The claim of a spectator, who was struck on the head by a foul ball from an adjacent baseball diamond, was dismissed.
Insurance law – Liability insurance – Occupiers liability – Statutory provisions – Definitions – Duty to notify – Risk – Practice – Summary judgments
Rivers v. North Vancouver (District),  B.C.J. No. 1131, 2020 BCSC 1050, British Columbia Supreme Court, July 15, 2020, M. Tammen J.

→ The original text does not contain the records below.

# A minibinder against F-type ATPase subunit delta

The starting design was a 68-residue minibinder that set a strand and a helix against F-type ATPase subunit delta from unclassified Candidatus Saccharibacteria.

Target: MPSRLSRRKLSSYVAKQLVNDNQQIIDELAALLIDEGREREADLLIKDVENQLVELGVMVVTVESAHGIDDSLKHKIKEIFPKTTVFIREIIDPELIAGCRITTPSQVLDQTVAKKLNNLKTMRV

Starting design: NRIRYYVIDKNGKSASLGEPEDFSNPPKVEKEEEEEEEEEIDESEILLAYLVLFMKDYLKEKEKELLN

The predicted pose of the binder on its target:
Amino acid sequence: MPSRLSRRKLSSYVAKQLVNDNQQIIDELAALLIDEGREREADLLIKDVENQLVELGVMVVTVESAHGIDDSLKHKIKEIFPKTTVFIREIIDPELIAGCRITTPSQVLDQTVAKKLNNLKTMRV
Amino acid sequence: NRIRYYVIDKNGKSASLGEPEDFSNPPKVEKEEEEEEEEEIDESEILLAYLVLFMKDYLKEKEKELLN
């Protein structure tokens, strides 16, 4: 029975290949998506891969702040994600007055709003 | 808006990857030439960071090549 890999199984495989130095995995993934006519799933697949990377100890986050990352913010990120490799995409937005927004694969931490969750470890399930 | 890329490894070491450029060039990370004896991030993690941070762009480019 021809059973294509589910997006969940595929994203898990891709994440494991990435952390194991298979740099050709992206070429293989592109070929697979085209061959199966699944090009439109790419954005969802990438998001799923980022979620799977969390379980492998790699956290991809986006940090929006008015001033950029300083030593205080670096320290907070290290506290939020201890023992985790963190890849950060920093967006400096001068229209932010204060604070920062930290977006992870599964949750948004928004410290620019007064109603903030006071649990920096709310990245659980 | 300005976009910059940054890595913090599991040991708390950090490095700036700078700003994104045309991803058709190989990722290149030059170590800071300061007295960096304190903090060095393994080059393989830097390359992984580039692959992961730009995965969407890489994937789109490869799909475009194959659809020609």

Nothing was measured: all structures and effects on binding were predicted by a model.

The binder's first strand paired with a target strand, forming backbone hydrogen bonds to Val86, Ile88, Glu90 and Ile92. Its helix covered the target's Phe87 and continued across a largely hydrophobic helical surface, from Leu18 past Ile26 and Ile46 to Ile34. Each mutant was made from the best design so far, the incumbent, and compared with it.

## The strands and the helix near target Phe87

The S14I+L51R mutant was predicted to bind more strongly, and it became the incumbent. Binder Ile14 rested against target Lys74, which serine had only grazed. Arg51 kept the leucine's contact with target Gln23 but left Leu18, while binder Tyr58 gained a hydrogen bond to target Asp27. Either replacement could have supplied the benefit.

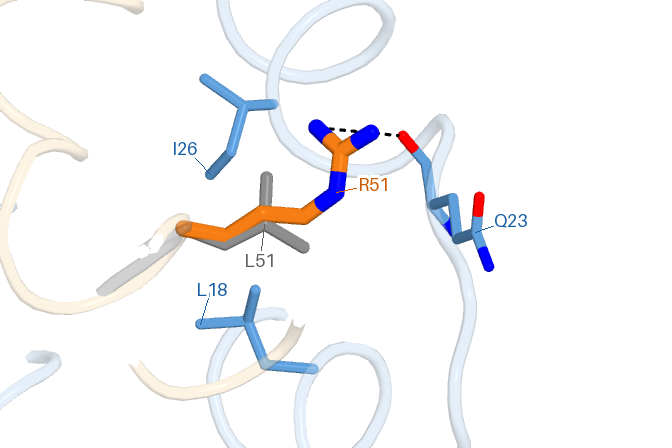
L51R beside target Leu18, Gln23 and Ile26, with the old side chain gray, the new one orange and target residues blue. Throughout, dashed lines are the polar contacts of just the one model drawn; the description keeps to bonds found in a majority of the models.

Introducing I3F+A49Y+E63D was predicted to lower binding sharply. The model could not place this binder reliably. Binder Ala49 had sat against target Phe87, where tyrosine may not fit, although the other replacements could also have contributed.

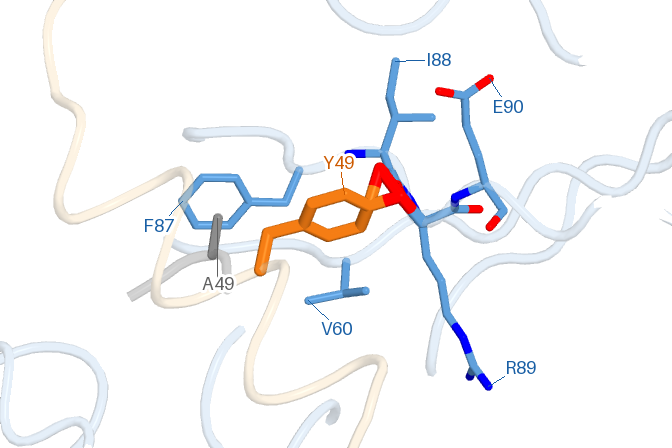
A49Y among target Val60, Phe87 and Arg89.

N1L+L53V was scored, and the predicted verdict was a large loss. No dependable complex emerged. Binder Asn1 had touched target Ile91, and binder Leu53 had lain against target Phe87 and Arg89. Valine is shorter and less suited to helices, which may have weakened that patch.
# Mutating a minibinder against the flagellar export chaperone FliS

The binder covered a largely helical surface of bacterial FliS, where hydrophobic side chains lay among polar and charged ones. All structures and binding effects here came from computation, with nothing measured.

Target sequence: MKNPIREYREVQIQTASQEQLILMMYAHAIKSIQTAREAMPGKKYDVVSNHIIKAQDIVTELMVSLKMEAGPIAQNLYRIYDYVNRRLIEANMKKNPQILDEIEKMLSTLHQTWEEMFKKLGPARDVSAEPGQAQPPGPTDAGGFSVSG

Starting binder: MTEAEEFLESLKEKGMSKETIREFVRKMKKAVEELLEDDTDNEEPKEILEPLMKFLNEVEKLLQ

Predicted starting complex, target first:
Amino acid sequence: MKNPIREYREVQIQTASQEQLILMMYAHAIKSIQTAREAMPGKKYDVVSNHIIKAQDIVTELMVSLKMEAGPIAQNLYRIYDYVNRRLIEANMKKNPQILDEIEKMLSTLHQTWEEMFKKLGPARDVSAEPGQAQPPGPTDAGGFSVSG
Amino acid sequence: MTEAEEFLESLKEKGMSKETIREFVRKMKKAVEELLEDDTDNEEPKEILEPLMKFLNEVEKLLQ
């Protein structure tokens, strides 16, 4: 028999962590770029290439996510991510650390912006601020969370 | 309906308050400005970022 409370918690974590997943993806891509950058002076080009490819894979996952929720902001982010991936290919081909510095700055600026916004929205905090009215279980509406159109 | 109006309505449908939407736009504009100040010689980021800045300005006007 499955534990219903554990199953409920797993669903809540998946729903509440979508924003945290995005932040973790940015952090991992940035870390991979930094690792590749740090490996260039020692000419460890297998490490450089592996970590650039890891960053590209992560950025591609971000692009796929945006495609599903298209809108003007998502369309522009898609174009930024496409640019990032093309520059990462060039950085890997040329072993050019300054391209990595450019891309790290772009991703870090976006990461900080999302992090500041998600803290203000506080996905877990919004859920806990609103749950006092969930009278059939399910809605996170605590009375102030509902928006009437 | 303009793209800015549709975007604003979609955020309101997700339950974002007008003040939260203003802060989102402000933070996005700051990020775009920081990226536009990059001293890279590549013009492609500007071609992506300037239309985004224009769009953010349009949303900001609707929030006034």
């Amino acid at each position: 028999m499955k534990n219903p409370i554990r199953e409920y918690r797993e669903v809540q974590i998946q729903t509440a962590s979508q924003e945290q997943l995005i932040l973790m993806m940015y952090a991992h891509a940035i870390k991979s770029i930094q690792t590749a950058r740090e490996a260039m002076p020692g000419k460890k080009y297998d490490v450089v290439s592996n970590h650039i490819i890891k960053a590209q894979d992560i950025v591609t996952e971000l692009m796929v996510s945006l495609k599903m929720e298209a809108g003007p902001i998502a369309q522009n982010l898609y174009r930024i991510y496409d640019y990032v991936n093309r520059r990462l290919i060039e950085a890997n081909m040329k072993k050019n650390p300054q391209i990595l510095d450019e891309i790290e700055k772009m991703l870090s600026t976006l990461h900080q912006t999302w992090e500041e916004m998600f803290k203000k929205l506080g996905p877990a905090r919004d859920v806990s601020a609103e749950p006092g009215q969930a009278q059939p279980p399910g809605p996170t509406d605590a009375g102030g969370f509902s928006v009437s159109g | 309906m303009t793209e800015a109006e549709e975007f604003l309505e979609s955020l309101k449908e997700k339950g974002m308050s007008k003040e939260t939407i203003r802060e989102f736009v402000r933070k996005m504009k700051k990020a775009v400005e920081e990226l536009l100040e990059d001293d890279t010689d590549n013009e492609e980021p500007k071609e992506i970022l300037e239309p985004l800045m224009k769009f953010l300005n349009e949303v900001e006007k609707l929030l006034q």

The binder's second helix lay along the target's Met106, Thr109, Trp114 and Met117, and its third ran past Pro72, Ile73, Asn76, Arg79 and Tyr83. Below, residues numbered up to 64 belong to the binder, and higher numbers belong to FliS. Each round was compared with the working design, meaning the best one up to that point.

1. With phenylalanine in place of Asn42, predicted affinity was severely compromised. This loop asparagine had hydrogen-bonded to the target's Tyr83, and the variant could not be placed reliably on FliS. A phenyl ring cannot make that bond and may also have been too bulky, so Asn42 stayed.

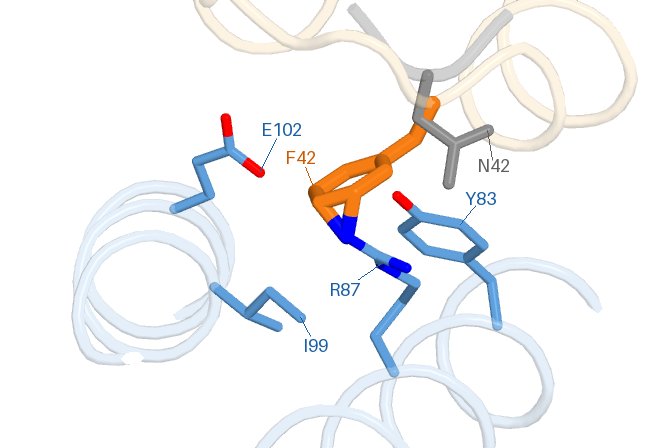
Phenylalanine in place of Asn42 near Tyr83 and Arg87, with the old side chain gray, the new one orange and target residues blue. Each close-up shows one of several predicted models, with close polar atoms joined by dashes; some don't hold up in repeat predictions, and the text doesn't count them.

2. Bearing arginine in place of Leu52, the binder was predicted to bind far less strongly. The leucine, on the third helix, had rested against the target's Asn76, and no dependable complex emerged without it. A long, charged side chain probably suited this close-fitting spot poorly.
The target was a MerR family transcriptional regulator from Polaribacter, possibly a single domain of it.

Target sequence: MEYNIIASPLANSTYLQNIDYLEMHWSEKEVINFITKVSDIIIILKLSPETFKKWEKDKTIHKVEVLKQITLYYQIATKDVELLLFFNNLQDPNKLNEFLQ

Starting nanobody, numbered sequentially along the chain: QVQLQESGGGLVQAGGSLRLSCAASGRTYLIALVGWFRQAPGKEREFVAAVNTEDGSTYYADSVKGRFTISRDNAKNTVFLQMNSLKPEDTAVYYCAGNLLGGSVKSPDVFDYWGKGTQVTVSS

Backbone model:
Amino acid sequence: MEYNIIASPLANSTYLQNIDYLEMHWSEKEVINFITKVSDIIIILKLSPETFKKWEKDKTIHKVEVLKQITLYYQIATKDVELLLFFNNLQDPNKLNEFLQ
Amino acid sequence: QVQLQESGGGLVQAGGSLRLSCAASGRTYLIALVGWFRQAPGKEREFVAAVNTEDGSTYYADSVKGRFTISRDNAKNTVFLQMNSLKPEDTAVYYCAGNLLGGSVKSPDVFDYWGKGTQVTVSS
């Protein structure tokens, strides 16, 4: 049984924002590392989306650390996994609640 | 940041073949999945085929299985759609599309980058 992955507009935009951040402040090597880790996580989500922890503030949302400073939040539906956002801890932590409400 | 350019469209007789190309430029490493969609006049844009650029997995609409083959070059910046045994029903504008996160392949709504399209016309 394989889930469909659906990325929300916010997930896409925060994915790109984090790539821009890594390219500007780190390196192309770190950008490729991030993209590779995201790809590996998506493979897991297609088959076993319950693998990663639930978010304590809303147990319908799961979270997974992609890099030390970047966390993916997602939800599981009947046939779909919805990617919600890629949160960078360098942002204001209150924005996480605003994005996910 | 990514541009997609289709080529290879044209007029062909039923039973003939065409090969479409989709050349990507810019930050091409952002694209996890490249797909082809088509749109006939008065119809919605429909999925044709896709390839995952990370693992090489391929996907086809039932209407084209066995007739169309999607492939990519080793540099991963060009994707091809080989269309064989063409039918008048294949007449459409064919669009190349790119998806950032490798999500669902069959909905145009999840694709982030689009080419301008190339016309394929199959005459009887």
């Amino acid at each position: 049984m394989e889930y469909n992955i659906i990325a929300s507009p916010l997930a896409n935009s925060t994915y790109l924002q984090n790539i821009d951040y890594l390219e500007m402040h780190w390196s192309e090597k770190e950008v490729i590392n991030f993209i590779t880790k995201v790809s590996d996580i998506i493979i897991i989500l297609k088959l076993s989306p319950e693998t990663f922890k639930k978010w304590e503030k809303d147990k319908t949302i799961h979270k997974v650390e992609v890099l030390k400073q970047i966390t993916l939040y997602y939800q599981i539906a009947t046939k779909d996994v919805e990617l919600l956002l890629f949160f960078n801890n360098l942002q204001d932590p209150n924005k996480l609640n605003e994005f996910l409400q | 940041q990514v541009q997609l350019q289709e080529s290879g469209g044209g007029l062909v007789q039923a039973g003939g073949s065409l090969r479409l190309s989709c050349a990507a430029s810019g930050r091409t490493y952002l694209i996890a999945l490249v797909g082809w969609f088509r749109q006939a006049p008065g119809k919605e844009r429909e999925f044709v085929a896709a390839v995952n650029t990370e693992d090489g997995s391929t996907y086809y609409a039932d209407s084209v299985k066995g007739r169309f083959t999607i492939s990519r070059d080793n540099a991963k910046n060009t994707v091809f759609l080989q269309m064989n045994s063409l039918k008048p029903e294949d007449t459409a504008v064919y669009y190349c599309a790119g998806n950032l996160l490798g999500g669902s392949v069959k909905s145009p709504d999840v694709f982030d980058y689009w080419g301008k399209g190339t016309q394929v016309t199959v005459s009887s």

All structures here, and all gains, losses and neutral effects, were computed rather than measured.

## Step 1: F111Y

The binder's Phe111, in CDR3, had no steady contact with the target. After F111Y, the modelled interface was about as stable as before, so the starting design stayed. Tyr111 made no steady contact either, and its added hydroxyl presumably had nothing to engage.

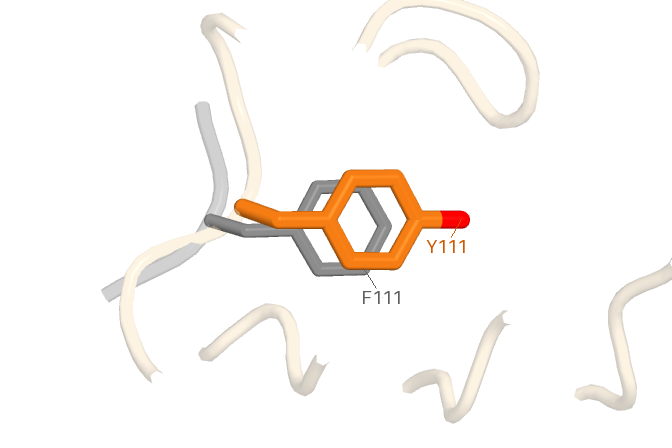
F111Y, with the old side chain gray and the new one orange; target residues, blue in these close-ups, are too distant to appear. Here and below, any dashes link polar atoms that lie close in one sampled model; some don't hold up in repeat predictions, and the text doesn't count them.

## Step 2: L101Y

The plaintiff was struck on the head by a foul ball from an adjacent baseball diamond when watching his teenage son play little league baseball in a park in North Vancouver. The plaintiff sued the District of North Vancouver, Little League Baseball Canada, Mount Seymour Little League Association, the West Vancouver Little League Society, and a series of unnamed individuals linked to the leagues (the “League Defendants”). The claim against Little League Baseball Canada was dismissed as it was not an occupier of the park since it is headquartered in Ottawa and had no responsibility or control over the park. The claim against the District was dismissed as the layout and design of the baseball diamonds and the rest of the park did not create an unreasonable risk to safety as it was consistent with industry standard and there was an absence of prior instances of people being struck by foul balls. Further, the court held that there was a generally known but minimal risk of foul balls from one diamond landing in the bleachers of the other diamond. The spectators relied on warning calls to alert them of errant baseballs, and such warnings were generally effective. The claims against the League Defendants were dismissed as the risk of foul balls landing in the bleachers was not an unusual or exceptional risk that gave rise to a duty by the League Defendants to take steps to ameliorate or warn of its presence.